-- Opening Marker --

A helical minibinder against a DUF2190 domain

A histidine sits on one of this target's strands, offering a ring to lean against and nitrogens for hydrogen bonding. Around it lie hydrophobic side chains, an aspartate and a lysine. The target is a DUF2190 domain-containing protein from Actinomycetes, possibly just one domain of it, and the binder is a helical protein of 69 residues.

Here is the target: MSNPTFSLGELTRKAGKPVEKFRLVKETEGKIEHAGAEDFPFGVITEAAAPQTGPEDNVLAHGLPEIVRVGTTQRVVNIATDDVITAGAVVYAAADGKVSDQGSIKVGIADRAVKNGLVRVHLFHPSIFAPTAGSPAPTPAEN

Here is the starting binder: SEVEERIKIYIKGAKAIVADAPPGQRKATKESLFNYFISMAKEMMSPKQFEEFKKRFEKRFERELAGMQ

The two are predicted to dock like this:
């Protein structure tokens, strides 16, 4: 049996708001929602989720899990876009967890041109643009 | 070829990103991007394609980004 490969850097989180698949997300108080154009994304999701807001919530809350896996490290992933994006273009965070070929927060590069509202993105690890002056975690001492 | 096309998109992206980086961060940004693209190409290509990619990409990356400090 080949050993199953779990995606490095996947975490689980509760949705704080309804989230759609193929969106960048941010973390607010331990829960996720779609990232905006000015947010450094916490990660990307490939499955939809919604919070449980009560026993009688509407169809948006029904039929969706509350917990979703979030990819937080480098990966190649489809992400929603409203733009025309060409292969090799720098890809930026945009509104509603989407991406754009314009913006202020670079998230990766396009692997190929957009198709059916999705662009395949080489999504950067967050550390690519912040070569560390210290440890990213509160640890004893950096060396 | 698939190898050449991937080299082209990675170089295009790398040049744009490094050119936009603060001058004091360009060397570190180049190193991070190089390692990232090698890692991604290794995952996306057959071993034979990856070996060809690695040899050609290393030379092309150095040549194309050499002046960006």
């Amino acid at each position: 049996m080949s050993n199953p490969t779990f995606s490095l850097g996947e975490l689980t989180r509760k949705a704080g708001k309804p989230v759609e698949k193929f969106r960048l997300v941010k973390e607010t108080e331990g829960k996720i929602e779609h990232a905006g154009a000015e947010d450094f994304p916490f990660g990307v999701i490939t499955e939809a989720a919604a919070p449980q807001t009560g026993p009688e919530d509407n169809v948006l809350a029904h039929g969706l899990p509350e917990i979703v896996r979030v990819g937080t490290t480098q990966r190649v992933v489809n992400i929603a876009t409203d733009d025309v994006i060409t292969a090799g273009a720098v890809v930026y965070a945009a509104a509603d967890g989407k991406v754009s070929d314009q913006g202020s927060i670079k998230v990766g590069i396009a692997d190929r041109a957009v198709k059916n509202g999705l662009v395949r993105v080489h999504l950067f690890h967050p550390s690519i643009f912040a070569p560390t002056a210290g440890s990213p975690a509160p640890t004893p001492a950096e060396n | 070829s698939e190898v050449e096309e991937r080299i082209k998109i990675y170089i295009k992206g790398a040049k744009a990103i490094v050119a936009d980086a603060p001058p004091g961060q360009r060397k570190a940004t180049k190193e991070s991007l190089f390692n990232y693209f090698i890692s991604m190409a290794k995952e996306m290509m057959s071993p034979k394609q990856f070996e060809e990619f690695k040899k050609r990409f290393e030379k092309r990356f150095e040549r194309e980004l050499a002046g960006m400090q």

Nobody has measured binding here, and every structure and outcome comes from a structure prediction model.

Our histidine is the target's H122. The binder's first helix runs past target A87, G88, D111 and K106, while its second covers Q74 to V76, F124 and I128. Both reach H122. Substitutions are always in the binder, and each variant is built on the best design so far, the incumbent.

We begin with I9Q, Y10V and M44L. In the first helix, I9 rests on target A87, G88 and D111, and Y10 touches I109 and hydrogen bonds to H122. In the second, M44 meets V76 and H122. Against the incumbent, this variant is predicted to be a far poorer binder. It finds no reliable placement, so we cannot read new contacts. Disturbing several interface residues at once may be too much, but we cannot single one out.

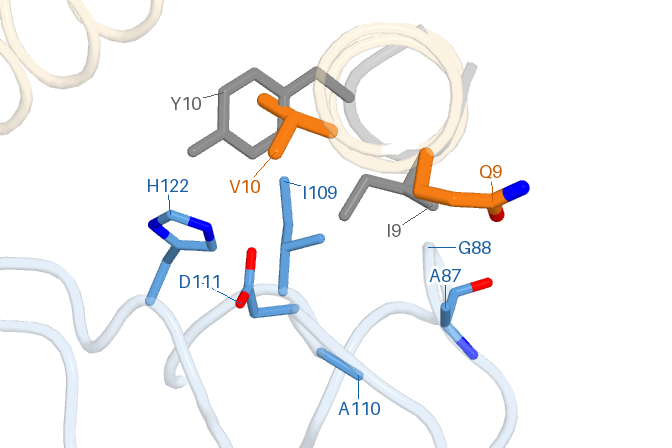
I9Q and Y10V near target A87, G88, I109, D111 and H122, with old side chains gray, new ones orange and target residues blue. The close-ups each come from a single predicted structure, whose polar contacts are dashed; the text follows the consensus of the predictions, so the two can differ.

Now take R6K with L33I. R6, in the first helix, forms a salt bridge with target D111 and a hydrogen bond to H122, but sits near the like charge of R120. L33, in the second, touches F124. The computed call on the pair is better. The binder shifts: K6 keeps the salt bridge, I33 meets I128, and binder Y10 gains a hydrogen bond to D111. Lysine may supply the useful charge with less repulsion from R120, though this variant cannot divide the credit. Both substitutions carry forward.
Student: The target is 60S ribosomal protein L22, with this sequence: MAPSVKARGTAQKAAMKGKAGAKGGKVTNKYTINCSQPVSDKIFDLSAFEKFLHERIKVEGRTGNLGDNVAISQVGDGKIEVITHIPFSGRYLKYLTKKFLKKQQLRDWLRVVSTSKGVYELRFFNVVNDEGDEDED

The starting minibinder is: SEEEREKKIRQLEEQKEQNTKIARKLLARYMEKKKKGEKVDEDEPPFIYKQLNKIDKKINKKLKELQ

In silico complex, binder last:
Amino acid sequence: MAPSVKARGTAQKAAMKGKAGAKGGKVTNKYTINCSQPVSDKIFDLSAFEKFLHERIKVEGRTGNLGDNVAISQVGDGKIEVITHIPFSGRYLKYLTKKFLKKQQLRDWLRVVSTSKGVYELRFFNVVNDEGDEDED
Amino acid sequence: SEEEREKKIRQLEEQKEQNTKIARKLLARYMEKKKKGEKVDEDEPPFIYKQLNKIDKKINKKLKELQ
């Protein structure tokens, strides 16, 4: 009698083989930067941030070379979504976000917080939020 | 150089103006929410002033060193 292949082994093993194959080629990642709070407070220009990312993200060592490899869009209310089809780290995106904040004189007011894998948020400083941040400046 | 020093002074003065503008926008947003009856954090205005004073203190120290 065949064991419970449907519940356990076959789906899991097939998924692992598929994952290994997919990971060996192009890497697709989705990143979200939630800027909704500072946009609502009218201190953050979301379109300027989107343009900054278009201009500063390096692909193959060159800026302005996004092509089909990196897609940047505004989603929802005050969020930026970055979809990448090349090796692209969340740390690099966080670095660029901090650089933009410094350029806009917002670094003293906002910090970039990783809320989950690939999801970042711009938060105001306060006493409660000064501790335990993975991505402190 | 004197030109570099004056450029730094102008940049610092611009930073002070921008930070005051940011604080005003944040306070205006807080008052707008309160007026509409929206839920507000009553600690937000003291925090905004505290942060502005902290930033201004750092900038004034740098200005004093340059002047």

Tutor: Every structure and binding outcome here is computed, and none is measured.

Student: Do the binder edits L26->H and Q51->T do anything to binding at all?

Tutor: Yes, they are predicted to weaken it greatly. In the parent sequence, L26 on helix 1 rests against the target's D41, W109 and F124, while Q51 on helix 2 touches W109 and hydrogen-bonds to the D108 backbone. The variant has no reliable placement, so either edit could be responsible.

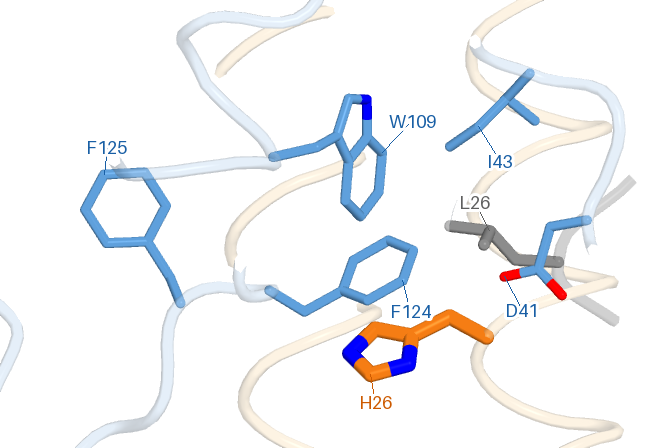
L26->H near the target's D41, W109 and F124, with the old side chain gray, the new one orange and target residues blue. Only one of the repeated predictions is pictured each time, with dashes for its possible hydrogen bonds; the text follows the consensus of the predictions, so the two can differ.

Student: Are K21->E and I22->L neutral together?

-- Closing Marker --

PROMPT: Your reply should hold every line from the data that contains "starting", copied in full.

ANSWER:
Here is the starting binder: SEVEERIKIYIKGAKAIVADAPPGQRKATKESLFNYFISMAKEMMSPKQFEEFKKRFEKRFERELAGMQ
The starting minibinder is: SEEEREKKIRQLEEQKEQNTKIARKLLARYMEKKKKGEKVDEDEPPFIYKQLNKIDKKINKKLKELQ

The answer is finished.